The big product-liability news at the Connecticut Supreme Court in 2016 was undoubtedly Izzarelli v. R.J. Reynolds Tobacco, 321 Conn. 172 (2016), an important decision that refined Connecticut’s standards for design-defect product-liability claims. Izzarelli clarified a number of lingering ambiguities arising from the court’s last big design-defect case, the 1997 decision in Potter v. Chicago Pneumatic Tool, 241 Conn. 199. But as important as Izzarelli is in its own right, the decision may turn out to be even more notable for what it portends. In a concurrence, two justices in Izzarelli called for a fundamental reworking of the standards governing Connecticut design-defect cases. And a new case looming on the court’s docket—Bifolck v. Philip Morris—directly presents the question whether to adopt the Izzarelli concurrence’s approach.

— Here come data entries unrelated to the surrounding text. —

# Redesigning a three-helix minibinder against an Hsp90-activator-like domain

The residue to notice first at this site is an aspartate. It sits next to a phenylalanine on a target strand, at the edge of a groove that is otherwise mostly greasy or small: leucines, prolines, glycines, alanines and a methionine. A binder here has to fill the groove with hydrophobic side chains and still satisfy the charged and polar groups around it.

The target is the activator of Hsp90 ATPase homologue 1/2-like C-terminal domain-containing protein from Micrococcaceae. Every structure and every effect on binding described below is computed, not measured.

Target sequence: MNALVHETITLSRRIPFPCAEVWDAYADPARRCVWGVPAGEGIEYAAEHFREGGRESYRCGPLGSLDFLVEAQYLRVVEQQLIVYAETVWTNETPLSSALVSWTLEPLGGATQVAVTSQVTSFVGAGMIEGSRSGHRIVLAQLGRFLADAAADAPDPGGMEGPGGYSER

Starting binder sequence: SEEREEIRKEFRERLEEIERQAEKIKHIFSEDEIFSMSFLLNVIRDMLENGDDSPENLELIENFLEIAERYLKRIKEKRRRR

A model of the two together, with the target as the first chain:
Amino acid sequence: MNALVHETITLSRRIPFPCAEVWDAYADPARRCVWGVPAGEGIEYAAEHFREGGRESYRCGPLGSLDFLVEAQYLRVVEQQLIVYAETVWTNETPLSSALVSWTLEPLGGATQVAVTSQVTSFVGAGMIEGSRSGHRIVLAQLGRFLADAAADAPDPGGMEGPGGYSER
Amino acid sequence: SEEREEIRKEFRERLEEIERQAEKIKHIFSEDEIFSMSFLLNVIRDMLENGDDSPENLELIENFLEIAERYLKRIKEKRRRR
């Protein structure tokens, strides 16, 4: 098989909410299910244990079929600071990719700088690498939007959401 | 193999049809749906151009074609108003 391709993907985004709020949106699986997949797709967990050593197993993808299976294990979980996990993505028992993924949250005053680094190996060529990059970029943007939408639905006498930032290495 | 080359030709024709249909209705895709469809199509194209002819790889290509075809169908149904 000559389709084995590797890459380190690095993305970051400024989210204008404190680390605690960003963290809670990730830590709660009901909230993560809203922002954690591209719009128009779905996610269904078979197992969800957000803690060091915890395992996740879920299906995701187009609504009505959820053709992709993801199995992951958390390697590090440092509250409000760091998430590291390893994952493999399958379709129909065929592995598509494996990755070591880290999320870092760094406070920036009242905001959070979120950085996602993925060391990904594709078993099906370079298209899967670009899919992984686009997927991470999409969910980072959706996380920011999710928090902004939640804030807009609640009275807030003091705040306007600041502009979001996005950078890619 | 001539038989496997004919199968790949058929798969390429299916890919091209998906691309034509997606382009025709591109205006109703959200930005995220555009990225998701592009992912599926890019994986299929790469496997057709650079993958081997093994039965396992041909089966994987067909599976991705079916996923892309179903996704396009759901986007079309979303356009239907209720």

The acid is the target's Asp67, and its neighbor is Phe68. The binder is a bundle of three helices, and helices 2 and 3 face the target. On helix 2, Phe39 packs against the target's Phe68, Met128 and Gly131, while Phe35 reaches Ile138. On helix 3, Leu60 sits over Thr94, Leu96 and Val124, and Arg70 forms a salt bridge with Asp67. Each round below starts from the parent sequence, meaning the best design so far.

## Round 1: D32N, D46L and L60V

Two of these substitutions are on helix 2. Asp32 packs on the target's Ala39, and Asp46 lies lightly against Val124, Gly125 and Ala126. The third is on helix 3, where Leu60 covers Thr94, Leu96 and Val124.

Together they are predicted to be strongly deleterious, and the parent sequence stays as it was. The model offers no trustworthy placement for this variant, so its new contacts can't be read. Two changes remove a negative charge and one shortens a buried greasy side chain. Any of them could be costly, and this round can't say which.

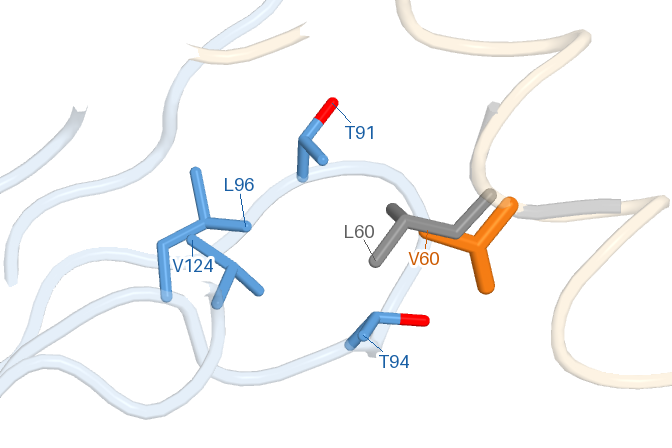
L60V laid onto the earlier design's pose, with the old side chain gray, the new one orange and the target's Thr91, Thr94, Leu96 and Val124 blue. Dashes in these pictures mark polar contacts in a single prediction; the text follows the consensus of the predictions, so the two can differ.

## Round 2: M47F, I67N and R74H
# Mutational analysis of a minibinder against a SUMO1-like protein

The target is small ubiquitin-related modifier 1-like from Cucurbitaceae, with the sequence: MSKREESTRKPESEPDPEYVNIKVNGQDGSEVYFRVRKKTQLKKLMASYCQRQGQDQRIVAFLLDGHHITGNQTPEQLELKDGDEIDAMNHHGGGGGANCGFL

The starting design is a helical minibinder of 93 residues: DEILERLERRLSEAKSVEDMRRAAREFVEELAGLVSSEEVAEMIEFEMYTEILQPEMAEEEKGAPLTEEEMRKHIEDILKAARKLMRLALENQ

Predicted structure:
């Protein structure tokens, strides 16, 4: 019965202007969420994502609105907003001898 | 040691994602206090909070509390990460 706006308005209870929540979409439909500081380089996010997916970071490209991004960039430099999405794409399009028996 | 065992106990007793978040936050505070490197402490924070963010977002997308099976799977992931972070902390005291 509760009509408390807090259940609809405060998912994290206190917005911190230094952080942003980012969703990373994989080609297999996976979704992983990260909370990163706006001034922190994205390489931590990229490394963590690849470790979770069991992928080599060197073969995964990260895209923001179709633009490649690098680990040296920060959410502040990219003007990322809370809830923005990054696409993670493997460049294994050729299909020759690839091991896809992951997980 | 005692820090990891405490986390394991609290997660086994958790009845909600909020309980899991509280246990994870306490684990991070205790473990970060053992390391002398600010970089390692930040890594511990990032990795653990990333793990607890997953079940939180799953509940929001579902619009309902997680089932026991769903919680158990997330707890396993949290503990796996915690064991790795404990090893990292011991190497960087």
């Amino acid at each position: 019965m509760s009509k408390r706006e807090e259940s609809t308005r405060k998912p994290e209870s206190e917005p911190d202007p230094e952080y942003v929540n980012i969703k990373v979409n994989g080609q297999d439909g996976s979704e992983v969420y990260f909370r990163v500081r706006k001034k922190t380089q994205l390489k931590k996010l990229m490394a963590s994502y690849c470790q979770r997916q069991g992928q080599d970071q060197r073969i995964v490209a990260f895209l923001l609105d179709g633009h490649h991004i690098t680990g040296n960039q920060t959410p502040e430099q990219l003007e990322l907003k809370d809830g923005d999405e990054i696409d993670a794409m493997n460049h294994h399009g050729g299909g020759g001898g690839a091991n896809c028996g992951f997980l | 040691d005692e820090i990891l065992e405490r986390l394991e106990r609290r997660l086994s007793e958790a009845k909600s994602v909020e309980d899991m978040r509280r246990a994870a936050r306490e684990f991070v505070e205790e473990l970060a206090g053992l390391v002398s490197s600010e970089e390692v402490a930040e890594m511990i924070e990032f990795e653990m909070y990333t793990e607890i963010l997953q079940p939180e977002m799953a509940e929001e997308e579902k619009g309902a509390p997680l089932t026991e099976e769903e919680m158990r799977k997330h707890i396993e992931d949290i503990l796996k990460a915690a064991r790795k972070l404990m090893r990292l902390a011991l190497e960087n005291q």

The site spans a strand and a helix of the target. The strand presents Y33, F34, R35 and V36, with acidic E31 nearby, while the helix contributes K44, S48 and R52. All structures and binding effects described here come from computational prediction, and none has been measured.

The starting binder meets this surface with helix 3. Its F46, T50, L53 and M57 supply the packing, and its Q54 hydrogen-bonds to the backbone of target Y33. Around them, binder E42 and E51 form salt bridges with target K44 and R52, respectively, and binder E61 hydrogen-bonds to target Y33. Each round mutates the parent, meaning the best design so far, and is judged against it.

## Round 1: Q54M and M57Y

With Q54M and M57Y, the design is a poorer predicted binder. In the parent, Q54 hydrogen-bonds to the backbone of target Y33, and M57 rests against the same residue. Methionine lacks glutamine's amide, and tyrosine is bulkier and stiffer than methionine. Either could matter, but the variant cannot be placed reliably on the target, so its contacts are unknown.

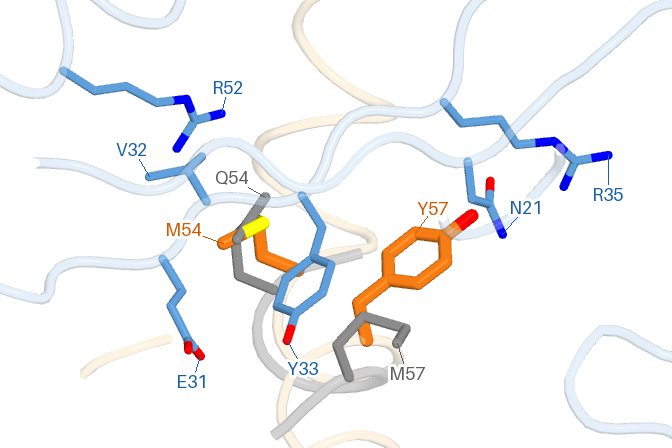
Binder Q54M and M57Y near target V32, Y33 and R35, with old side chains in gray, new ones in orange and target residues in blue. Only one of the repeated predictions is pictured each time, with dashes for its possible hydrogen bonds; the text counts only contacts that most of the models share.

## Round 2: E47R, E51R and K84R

The standard for determining when a product’s design renders it unreasonably dangerousness has long been one of the most contentious issues in all of product-liability law. Two competing approaches predominate. The first, adopted by the Restatement (Second) of Torts, is a consumer-expectation test that asks whether the product was “dangerous to an extent beyond that which would be contemplated by the ordinary consumer who purchases it, with the ordinary knowledge common to the community as to its characteristics.” Section 402A. A second approach, endorsed by the Restatement (Third) of Torts, calls for a weighing of costs and benefits to determine whether omission of a feasible “alternative design … renders [the] product not reasonably safe.” Section 2, cmt. f. Under the latter approach, risk-utility balancing, rather than consumer expectation, is the key.